A new generation of chefs.
I would like to think that we are in a new era of cheffing.
The old-school, hyper-masculine, hierarchy-obsessed chef who only feels fulfilled in toxic, inhumane working conditions is perhaps not yet dead, but arguably a dying breed. They may never go completely extinct, but in this evolution of chefs, there appears to be a new, different, less toxic generation who is looking to dominate the industry in the present and future.
And thank God for that.
Of course, not all of old-school restaurant culture is necessarily bad. I admit that I, too, have found a lot of entertainment and fascination in reading and learning about the experiences described by chefs and writers like Anthony Bourdain in his Kitchen Nightmares or Marco Pierre White in his interviews; the romanticisation of the insanely long hours and the tough hustle culture, the physical challenges and casual injuries, the testosterone-filled, sweaty and shouty kitchens sustained by varying cases and levels of substance abuse, all of which forming an experience which was long considered the industry norm.
These types of narratives have undoubtedly led to the cult status of the cheffing profession, and have ironically helped turn chefs into a more respected, even prestigious group of workers.
I cannot deny that this type of narrative has impacted, even benefitted me too. I was just as susceptible to these romanticised stories of hardship, inhumane work environments, and the pride, glory, and satisfaction these chefs seemed to gain from their work. They worked hard in often unwelcoming kitchens, and it was their commitment to learn, improve, and endure all challenges, and their dedication to work with food that allowed them to keep going and become the great chefs they ended up being.
Sounds pretty cool to me.
The glorification of the profession was possibly the thing that got me more interested in venturing down this path myself. It is the same narrative which lead to the impressed and admiring comments from others when I tell them that I work in kitchens, further confirming my choice and commitment to the job.

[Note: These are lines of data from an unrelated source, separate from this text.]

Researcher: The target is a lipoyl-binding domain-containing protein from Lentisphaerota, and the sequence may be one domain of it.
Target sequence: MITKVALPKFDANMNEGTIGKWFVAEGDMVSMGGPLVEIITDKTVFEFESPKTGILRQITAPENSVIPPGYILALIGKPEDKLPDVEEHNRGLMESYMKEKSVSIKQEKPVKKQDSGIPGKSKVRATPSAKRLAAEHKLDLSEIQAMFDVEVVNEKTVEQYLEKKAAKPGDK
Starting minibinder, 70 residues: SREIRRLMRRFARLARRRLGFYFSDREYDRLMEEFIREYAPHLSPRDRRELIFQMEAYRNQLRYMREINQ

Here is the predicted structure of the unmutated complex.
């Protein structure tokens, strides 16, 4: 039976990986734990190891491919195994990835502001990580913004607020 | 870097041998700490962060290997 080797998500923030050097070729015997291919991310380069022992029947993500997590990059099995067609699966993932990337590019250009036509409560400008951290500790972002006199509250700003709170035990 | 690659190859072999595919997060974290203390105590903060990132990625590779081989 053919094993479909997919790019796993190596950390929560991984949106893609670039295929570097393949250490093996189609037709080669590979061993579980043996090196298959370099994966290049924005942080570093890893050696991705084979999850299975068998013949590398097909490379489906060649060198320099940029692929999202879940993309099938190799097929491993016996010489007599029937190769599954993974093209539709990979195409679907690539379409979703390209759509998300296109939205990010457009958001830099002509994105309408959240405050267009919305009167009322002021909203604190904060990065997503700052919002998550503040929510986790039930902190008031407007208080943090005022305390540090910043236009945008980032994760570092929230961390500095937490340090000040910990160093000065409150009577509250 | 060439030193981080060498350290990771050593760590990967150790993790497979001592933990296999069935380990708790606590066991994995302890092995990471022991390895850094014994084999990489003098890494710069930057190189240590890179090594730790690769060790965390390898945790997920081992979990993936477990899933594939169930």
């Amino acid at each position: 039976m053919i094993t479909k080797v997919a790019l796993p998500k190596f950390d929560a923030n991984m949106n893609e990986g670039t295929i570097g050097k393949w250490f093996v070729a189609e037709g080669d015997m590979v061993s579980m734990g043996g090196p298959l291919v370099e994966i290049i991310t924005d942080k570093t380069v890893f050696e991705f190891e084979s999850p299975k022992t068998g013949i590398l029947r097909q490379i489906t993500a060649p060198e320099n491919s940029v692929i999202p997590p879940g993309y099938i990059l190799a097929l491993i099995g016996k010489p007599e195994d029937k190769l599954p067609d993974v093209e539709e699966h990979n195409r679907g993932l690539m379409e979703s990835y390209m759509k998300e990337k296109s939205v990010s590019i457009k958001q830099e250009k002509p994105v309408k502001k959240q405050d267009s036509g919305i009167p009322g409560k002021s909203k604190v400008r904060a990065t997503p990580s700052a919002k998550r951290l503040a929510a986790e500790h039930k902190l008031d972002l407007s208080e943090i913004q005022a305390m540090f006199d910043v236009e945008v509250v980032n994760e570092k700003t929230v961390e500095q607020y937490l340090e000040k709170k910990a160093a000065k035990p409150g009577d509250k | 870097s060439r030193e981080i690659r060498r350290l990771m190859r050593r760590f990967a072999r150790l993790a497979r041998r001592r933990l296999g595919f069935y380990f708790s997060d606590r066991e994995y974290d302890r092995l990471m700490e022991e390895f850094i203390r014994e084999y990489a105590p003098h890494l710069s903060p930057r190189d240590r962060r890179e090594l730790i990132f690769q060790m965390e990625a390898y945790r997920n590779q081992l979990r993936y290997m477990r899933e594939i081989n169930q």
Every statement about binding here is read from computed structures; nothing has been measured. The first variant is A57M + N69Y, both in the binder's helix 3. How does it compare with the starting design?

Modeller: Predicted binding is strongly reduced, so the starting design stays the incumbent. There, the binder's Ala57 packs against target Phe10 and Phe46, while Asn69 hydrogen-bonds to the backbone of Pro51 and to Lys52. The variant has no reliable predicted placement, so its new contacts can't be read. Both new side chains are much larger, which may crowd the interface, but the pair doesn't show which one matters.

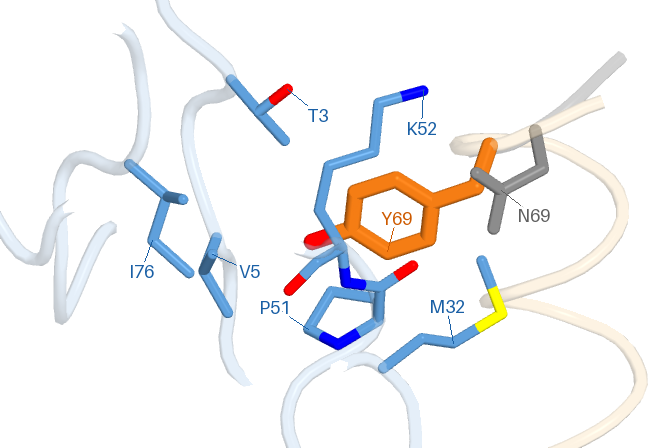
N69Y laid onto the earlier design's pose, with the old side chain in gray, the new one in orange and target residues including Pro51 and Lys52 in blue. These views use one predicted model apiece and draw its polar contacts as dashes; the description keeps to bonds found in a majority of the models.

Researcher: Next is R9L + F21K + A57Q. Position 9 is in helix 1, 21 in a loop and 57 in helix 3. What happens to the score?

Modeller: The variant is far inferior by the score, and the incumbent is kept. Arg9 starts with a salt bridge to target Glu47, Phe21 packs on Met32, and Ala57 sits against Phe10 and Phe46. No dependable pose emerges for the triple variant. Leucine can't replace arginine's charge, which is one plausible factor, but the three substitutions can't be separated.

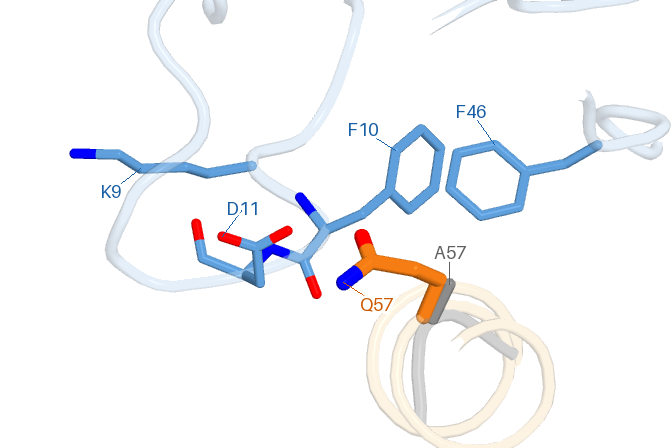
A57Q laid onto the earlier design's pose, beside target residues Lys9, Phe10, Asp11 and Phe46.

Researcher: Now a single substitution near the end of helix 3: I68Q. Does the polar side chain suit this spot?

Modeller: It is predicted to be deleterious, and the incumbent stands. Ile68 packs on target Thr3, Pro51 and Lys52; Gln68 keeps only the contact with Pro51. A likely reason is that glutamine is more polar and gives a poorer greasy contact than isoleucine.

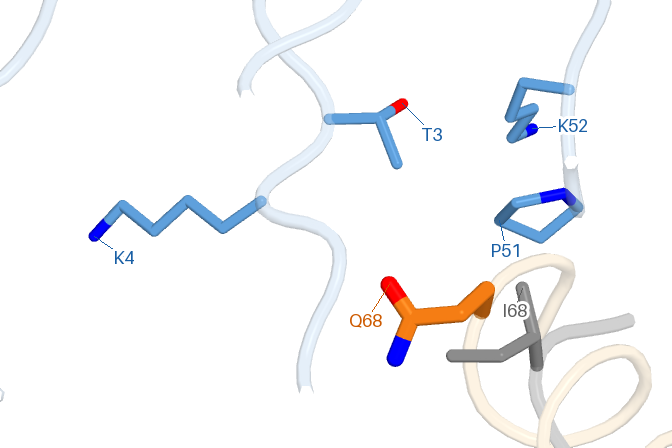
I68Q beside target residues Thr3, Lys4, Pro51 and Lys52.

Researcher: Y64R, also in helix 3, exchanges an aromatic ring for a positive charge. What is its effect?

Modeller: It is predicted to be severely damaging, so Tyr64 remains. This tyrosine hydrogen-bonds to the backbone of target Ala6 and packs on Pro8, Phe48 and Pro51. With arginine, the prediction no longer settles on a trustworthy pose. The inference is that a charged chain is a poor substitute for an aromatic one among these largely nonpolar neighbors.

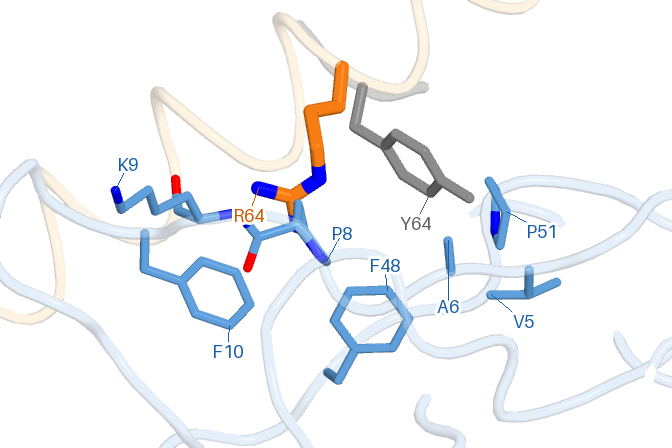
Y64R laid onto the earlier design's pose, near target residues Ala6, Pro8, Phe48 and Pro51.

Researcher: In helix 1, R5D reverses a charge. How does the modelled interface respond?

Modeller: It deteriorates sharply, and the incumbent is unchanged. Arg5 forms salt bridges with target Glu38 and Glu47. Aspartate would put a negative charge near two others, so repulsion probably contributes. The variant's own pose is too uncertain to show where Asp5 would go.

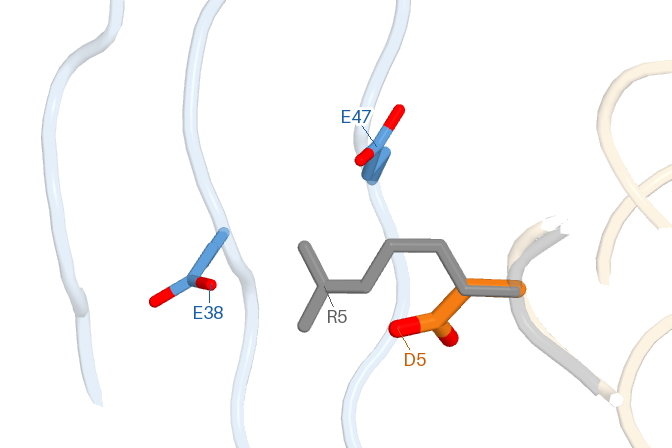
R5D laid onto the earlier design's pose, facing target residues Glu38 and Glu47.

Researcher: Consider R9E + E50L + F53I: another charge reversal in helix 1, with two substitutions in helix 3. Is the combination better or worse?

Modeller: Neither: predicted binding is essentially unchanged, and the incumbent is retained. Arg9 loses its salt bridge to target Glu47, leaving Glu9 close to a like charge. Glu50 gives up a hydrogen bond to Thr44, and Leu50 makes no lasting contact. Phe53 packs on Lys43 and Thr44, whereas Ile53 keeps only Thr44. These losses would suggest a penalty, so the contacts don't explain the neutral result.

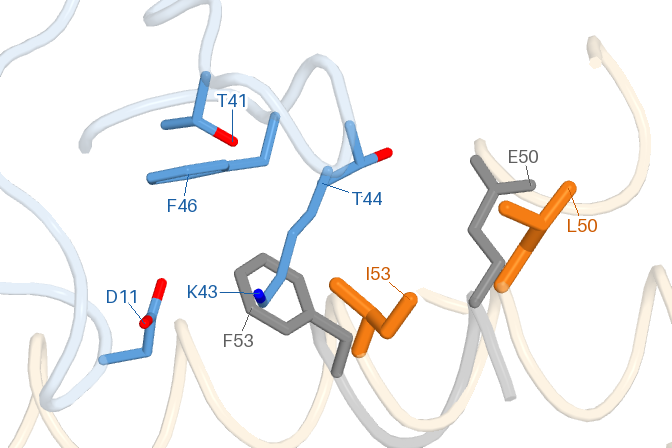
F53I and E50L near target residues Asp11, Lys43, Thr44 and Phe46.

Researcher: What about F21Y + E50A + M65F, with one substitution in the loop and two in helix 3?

But if we are being realistic, this genre of cheffing is fundamentally problematic, and all the romanticisation aside, there is no glory in it. Certainly not today.
Even Bourdain’s texts could not sweet talk the physical, sexual, and verbal abuse taking place on a daily basis. Extremely long hours and little to no breaks or days off, with stories of chefs falling asleep standing up whilst having a quick cigarette outside and leaning on drugs to keep on going. The extreme hierarchy, domination, and even disrespect with which superiors treat their employees, and mental health problems which come with the daily pressure. And the amount of low or even unpaid labour in the supposed interest of “experience” and “excellent learning opportunities” is yet another story.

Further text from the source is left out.